Bartosz Kurek: Spodziewaliśmy się, że będzie trudno i tak było

Dominika Pawlik

Reprezentanci Polski wciąż pozostają niepokonani w Pucharze Świata. We wtorek poradzili sobie z Japonią, a w środę muszą wygrać dwa sety z Włochami.

Spotkanie z Japonią niewiele się różniło od kilku wcześniejszych potyczek Polaków. Po słabym początku Biało-Czerwoni wrzucili wyższy bieg i ostatecznie w czterech setach pokonali rywali. 

- To było ekscytujące przeżycie grać przeciw gospodarzom. Było niezwykle przyjemnie występować przy takich kibicach, ale sprawili oni, że było nam naprawdę trudno. W poniedziałek graliśmy z USA, w środę zmierzymy się z Włochami, obie ekipy to światowa czołówka. Gospodarze zaprezentowali się bardzo dobrze, grają coraz lepiej w tym turnieju. Potrzebują jeszcze lepszego przyjęcia i wyższych oraz silniejszych fizycznie środkowych - powiedział Stephane Antiga.

W ostatniej kolejce Polacy muszą wygrać z Włochami dwa sety, by uzyskać awans na igrzyska olimpijskie. - Fajnie było zagrać przeciwko Japonii, która była mocno dopingowana przez swoich fanów. Zaczęliśmy bardzo źle, co jest dla nas normalne, ale wróciliśmy do gry i było już znacznie lepiej. We wtorek zagramy wcześnie rano przeciwko najlepszej drużynie w turnieju. Chcemy być dobrze przygotowani do tego spotkania i postaramy się wygrać - przyznał Michał Kubiak.

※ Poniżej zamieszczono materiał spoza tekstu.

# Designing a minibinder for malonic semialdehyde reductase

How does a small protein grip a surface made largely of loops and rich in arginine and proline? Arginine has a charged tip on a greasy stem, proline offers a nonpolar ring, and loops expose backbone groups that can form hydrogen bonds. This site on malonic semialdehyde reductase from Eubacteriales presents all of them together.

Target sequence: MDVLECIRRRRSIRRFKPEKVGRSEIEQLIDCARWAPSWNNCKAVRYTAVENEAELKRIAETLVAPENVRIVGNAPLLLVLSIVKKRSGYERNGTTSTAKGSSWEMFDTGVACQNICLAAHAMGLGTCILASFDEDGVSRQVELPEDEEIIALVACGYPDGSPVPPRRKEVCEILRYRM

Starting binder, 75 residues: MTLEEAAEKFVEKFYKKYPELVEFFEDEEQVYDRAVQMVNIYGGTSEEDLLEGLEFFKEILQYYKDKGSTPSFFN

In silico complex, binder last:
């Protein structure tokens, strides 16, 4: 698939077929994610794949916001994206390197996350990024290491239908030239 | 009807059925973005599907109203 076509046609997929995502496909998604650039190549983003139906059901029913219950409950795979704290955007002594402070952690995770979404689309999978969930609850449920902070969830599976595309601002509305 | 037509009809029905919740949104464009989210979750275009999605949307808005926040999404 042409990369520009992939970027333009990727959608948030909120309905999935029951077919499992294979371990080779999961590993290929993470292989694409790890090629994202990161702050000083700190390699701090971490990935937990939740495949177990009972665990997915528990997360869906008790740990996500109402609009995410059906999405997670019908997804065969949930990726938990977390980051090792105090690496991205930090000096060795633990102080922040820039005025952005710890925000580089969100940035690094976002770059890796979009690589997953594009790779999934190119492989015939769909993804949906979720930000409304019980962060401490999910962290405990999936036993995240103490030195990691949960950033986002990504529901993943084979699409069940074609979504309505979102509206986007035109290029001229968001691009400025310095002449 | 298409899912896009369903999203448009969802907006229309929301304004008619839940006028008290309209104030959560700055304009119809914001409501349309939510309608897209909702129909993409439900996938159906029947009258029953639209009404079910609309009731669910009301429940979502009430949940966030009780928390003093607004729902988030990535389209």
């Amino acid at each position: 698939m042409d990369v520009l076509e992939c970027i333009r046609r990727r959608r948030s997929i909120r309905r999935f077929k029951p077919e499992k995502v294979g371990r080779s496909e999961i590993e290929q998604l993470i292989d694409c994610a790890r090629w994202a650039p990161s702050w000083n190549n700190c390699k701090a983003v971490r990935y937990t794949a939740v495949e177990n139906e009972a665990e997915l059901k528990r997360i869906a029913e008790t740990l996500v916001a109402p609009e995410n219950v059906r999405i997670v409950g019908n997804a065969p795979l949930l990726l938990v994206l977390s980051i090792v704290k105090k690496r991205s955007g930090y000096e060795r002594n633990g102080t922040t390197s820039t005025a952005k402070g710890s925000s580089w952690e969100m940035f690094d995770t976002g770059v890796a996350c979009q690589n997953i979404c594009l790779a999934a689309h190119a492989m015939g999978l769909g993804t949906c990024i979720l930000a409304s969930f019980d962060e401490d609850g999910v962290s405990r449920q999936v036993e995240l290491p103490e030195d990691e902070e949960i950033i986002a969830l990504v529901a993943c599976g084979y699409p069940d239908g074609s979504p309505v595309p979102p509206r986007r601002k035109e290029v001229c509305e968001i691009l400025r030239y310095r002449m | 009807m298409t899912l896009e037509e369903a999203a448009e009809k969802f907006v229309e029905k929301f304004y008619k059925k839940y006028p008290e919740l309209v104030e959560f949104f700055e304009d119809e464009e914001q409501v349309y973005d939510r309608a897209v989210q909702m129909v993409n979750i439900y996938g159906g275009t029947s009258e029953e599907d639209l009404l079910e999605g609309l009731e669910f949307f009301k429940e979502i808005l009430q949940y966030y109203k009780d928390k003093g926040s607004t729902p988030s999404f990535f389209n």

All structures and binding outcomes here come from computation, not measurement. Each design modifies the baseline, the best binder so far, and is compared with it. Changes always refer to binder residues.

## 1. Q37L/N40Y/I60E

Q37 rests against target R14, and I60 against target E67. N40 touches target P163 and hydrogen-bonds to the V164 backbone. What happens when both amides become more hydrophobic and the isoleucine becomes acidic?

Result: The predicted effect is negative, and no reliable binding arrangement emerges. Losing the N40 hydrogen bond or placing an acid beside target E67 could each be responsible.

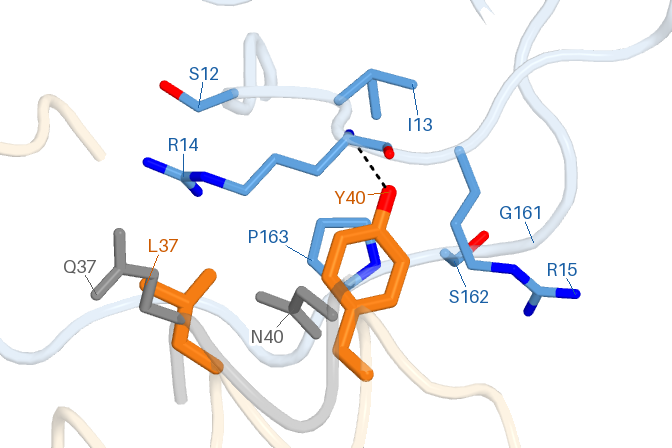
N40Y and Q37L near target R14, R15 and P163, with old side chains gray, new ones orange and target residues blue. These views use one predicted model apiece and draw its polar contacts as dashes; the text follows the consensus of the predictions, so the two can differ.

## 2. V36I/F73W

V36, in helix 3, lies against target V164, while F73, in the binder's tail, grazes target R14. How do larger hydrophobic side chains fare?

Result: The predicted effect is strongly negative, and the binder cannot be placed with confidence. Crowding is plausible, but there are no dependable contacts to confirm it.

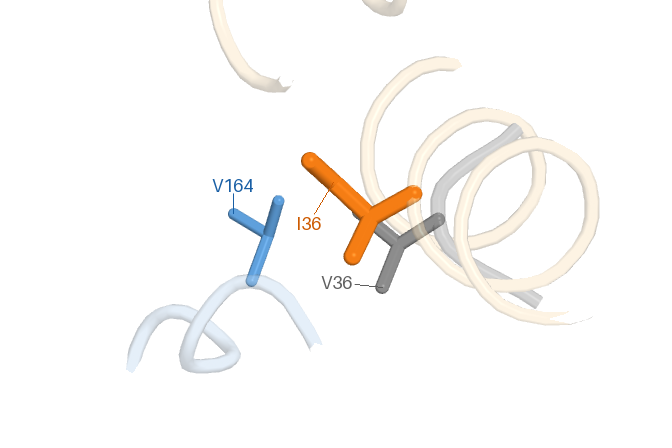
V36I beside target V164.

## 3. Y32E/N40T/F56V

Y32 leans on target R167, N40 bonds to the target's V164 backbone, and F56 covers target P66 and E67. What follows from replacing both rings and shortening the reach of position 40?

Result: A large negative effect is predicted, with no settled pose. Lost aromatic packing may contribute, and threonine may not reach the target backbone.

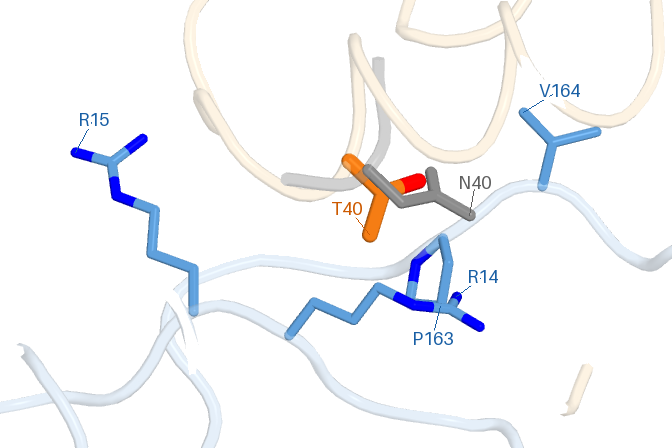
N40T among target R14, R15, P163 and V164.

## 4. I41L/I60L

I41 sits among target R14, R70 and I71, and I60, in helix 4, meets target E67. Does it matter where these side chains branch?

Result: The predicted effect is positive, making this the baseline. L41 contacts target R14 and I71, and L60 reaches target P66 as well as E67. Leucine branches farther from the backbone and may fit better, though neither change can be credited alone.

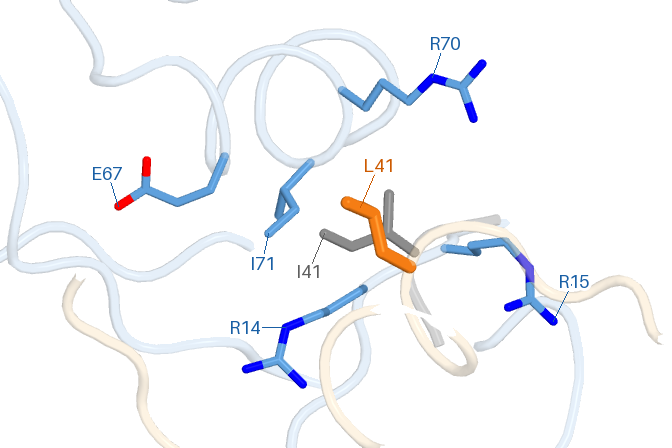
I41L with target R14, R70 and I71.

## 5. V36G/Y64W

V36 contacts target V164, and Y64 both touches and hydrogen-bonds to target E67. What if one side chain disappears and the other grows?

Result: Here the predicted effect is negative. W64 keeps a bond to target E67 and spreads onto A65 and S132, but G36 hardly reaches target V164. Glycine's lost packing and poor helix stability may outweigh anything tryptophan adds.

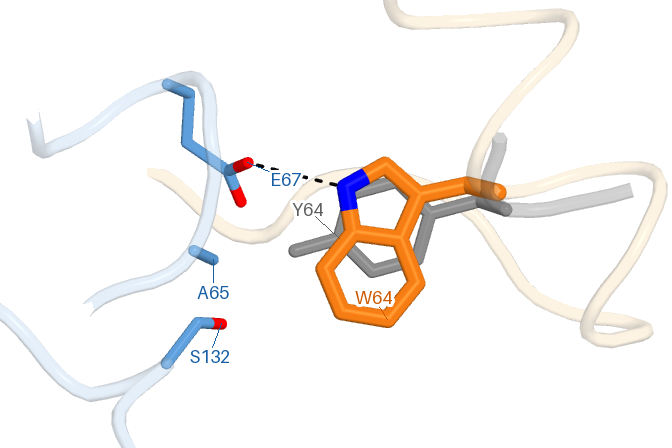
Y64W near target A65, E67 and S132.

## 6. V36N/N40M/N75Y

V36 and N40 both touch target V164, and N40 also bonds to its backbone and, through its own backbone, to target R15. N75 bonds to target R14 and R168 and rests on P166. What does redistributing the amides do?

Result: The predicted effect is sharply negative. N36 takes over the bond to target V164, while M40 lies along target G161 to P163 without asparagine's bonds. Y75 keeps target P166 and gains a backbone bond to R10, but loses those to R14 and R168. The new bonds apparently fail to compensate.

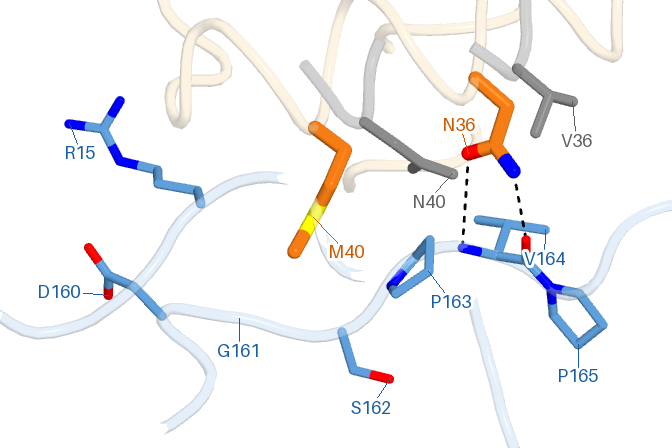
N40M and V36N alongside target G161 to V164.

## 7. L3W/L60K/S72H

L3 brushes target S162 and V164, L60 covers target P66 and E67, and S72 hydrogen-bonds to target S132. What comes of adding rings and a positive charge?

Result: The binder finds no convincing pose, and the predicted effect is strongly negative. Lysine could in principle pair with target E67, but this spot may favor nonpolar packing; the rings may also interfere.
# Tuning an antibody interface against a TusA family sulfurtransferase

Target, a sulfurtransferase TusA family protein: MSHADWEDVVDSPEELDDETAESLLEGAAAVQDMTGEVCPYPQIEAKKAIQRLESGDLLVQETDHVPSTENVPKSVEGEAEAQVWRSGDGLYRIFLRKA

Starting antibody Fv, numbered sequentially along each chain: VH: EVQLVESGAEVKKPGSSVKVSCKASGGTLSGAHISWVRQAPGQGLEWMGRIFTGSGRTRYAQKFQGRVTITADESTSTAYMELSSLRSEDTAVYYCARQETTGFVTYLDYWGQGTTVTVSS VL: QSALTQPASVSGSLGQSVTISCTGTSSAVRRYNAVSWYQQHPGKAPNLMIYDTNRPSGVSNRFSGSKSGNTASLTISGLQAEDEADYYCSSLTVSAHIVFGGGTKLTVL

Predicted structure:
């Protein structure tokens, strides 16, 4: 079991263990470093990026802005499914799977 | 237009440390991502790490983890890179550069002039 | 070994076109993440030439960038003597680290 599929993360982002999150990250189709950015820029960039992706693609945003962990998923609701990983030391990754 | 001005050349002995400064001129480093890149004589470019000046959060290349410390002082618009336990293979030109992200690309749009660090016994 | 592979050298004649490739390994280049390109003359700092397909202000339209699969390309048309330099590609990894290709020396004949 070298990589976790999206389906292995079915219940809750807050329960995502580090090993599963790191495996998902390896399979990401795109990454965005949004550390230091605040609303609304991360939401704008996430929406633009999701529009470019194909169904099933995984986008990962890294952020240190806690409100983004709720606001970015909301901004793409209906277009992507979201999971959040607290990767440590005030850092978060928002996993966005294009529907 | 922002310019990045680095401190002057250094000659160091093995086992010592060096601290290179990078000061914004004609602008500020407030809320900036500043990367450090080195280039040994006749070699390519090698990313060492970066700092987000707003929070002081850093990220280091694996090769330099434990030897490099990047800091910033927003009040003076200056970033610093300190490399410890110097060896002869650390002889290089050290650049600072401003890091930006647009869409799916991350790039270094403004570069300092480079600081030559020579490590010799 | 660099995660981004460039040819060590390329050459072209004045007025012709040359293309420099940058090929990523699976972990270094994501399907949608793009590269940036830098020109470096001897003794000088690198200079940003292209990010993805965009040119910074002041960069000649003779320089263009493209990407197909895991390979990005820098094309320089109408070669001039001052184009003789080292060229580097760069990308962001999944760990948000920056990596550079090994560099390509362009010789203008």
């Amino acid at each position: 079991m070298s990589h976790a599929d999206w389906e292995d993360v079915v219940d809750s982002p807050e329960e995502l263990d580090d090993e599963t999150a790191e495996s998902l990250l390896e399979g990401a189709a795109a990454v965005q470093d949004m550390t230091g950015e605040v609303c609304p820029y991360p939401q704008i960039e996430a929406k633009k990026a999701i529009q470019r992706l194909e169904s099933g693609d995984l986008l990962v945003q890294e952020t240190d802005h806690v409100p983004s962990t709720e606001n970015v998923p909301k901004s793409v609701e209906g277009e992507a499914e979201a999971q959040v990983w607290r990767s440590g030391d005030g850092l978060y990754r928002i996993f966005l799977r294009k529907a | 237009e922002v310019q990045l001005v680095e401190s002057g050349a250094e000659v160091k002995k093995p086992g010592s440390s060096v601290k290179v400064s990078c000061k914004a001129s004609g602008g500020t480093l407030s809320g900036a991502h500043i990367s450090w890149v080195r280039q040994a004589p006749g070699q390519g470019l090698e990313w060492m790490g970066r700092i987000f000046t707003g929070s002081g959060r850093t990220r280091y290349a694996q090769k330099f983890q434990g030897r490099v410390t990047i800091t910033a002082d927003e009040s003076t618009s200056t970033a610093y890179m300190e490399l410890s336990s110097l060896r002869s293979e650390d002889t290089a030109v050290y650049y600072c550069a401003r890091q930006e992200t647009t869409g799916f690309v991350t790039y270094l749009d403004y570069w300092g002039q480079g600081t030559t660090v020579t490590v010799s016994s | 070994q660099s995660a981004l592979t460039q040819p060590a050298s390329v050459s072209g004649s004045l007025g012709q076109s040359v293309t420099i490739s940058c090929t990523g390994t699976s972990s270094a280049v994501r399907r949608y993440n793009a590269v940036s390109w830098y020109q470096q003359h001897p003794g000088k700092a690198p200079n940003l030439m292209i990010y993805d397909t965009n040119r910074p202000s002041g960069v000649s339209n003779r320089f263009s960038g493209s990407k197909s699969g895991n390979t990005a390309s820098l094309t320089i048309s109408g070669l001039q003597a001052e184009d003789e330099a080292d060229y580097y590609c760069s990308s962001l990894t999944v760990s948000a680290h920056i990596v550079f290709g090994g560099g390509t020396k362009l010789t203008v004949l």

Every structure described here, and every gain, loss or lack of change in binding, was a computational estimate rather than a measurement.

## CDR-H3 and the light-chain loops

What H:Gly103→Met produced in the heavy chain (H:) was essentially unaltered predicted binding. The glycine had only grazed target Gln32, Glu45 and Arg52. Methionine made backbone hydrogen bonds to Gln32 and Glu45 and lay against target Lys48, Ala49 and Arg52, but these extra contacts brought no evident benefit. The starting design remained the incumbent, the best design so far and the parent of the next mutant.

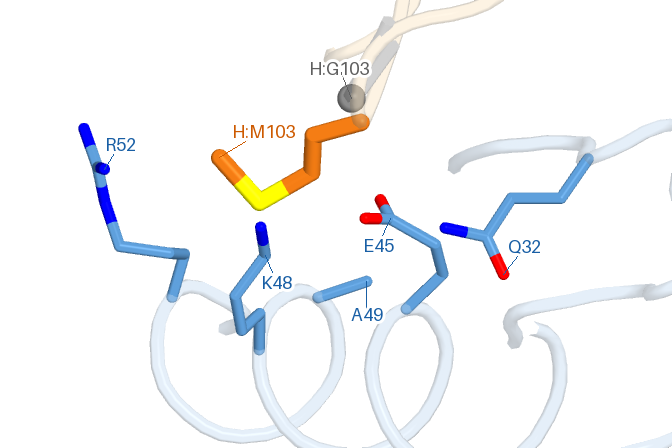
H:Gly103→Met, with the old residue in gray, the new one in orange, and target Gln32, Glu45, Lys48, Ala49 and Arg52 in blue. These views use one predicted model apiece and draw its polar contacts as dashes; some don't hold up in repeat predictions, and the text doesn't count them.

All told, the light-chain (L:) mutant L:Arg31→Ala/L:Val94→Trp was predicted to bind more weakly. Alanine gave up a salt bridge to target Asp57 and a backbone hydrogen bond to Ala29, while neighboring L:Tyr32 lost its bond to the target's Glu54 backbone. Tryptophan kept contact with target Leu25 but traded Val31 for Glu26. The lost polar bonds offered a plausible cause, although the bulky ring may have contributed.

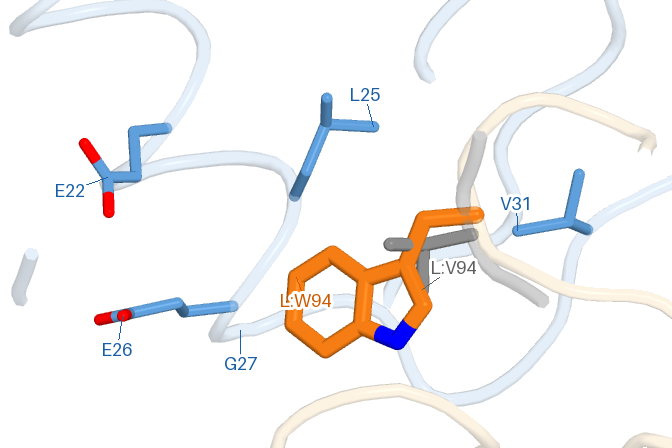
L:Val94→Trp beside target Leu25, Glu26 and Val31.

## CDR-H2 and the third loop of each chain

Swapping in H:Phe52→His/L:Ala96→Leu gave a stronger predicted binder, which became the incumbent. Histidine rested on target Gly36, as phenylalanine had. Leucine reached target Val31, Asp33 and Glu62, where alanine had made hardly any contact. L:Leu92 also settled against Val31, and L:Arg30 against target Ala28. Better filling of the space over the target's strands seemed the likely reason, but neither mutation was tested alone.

- Spodziewaliśmy się, że będzie trudno i tak też było. Byliśmy dobrze przygotowani do meczu, ale mieliśmy zły początek. Mamy dobrą nauczkę po tym spotkaniu. W środę zagramy przeciwko najlepszemu zespołowi, chcemy wygrać i awansować na igrzyska - wtórował kapitanowi Bartosz Kurek.